Reviewed by John FurlerDepartment of General Practice, University of Melbourne, Victoria
I used to smoke cigarettes, but don’t anymore. More than 20 years ago, working in the United Kingdom in a hospital in the north of England, between patients and lying in the on-call room, I read Lesley Doyal's passionately argued expose of the political underpinnings of health and illness.1 Young and impressionable, I stopped smoking immediately (although like a lot of smokers, it took me several attempts to finally change my lifestyle) as the book crystallised for me just what a politically naïve and complicit act smoking was. Capitalism had me by the throat and I wasn’t going to stand for it. The personal and the political burnt themselves into my psyche in a way that I have never forgotten. I approached this book on lifestyle in medicine with great anticipation, having maintained an intense interest in the link between the micro and the macro in my life as a general practitioner and primary care researcher.
Emily Hansen and Gary Easthope previously collaborated as PhD scholar and supervisor respectively, but have moved on to life as sociological co-authors and academic colleagues. Nevertheless, this book draws primarily on work undertaken in their former roles. The book is largely structured as an exploratory and comparative piece in which notions of lifestyle, drawing on a sociological and a medical framework, are contrasted using both literature and empirical data. There are chapters covering lifestyle as a medical explanatory model, sociological and medical conceptions of lifestyle and assumptions underlying the medical approach to lifestyle. A further two chapters are primarily based on empirical data collected as a part of Hansen's doctoral studies. The field work includes both textual analyses and interviews with and observations of medical practitioners and, interestingly, includes data from consultations with doctors undertaken by Hansen herself. The book concludes with a ‘reflections’ chapter. The book covers enormous ground in its 150 pages. Lifestyle is indeed a pervasive notion and has come to mean many things in many different contexts, making it difficult to set limits to the work. Critiques of biomedicine from a number of traditions are touched upon. The limited evidence linking lifestyle factors and disease is reviewed, as is that between lifestyle interventions at both the structural and individual level and health outcomes. Domains of epidemiology, risk factor epidemiology, risk factor health promotion, social epidemiology, public health and new public health are all invoked and limitations of the way they handle the notion of lifestyle are described.

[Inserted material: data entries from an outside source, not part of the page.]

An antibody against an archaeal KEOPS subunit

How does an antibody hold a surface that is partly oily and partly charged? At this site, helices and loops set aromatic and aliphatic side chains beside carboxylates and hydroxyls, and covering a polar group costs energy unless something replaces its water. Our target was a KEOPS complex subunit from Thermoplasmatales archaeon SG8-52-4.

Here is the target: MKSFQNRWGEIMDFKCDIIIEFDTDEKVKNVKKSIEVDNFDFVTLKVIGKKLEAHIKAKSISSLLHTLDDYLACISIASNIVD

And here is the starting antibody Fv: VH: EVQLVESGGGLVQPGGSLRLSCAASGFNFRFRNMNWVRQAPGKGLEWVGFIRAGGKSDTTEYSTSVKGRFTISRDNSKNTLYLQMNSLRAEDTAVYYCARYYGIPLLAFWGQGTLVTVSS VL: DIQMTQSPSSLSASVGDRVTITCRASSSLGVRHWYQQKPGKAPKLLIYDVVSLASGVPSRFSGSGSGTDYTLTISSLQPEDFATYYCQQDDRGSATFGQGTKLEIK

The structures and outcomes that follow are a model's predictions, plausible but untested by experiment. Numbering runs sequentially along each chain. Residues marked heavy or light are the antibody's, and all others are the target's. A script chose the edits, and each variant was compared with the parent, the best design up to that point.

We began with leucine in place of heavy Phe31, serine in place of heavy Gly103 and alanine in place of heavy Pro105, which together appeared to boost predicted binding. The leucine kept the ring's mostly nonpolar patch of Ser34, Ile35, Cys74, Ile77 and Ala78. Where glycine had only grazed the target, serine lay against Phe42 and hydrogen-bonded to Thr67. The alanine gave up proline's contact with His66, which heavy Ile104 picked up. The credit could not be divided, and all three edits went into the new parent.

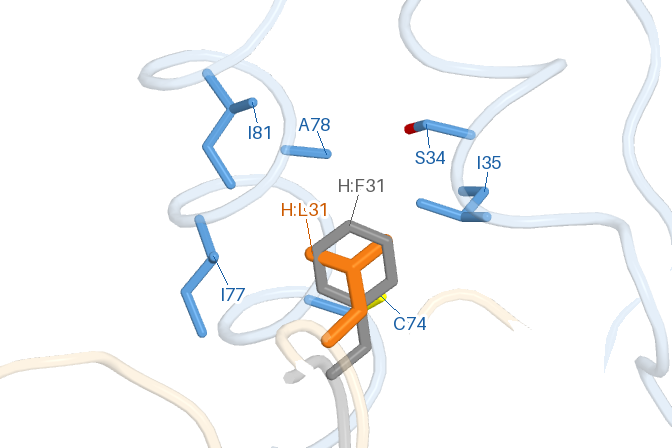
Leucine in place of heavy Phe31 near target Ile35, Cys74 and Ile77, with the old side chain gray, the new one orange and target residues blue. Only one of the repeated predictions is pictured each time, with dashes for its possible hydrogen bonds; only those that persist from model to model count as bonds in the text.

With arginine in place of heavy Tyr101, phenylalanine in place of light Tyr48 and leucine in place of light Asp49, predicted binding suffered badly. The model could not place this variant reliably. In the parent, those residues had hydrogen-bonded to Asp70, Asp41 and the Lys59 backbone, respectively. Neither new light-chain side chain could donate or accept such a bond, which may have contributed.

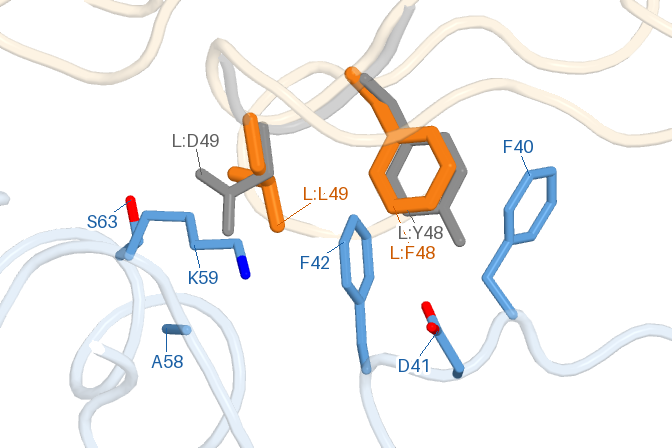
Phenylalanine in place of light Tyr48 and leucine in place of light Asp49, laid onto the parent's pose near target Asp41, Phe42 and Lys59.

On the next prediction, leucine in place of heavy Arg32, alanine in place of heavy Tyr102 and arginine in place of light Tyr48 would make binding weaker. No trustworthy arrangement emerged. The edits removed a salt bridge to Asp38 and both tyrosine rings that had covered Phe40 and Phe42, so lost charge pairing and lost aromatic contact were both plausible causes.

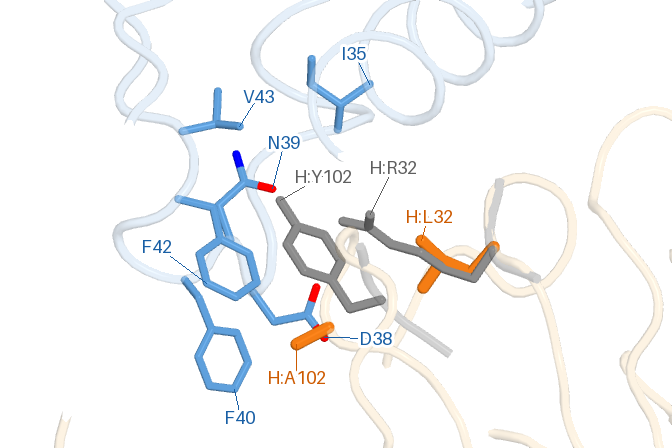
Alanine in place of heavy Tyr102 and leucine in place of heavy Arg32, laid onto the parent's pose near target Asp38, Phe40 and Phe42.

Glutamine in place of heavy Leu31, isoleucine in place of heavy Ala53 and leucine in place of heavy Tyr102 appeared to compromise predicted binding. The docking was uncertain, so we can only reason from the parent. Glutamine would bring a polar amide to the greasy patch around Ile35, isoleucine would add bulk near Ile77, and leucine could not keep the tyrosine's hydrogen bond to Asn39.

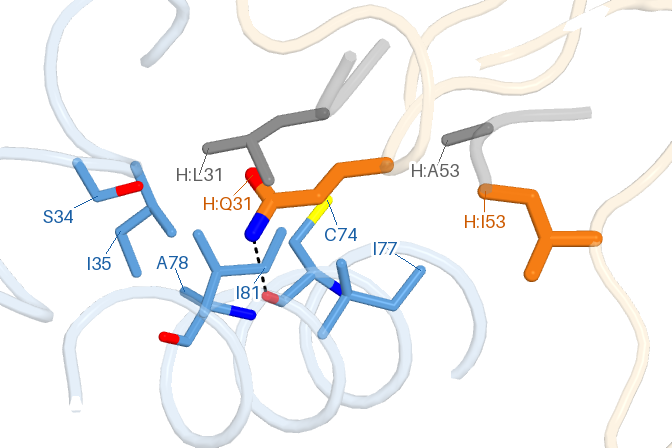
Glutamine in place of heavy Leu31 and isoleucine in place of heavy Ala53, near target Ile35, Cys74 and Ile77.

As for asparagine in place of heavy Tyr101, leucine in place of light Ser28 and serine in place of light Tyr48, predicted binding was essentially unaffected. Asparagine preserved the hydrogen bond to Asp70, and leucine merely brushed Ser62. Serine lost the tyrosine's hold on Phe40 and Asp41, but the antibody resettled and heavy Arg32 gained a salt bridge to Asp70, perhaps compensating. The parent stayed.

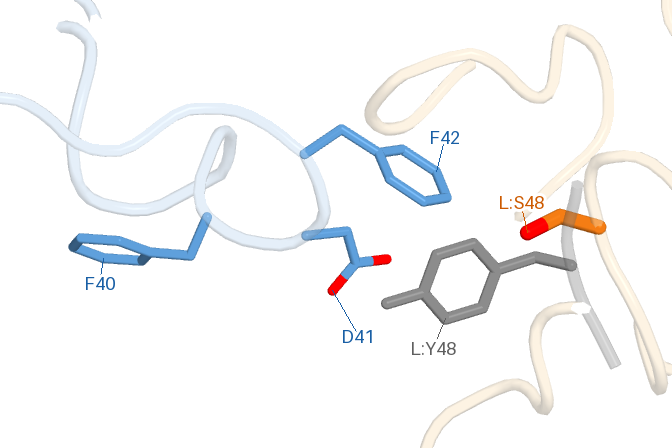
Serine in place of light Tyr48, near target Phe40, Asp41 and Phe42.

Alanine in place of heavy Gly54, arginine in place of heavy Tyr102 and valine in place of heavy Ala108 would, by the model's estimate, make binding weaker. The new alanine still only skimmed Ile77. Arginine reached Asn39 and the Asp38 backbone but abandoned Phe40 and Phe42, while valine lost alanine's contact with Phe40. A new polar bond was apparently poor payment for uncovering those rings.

Hansen and Easthope argue that the notion of lifestyle has become pervasive in all of these medical fields while remaining poorly defined and understood. This leads in practice to rather flexible and diffuse understandings that are framed on the one hand by sociologists, occupying the broad social determinants terrain, and on the other hand by ‘real’ people out there in society (lay people to us). While broadening understanding of disease and illness to include ‘social’ factors (more of that later) has been championed by social scientists, progressives within medical spheres, and the community at times, Hansen and Easthope argue that in practice this broadening has largely served to bolster medical power and dominance and to reproduce powerful notions of individualism. What is good about this book for me is that it reminds me of the difficulty (? impossibility) of living outside of such a dominant discourse. Like the frog nestling quietly in a slowly heating pot of water while the temperature rises to lethal levels around it, medicine as an institution and doctors as individuals ceaselessly and subconsciously adapt to and recreate the broad political and cultural currents around them, not always in a useful and functional way. The flexible and adaptive way in which the notion of lifestyle is used within all these medical camps (particularly by the practitioners spoken to in the field work) is a reflection of the ongoing and deeply politically infused nature of health and illness.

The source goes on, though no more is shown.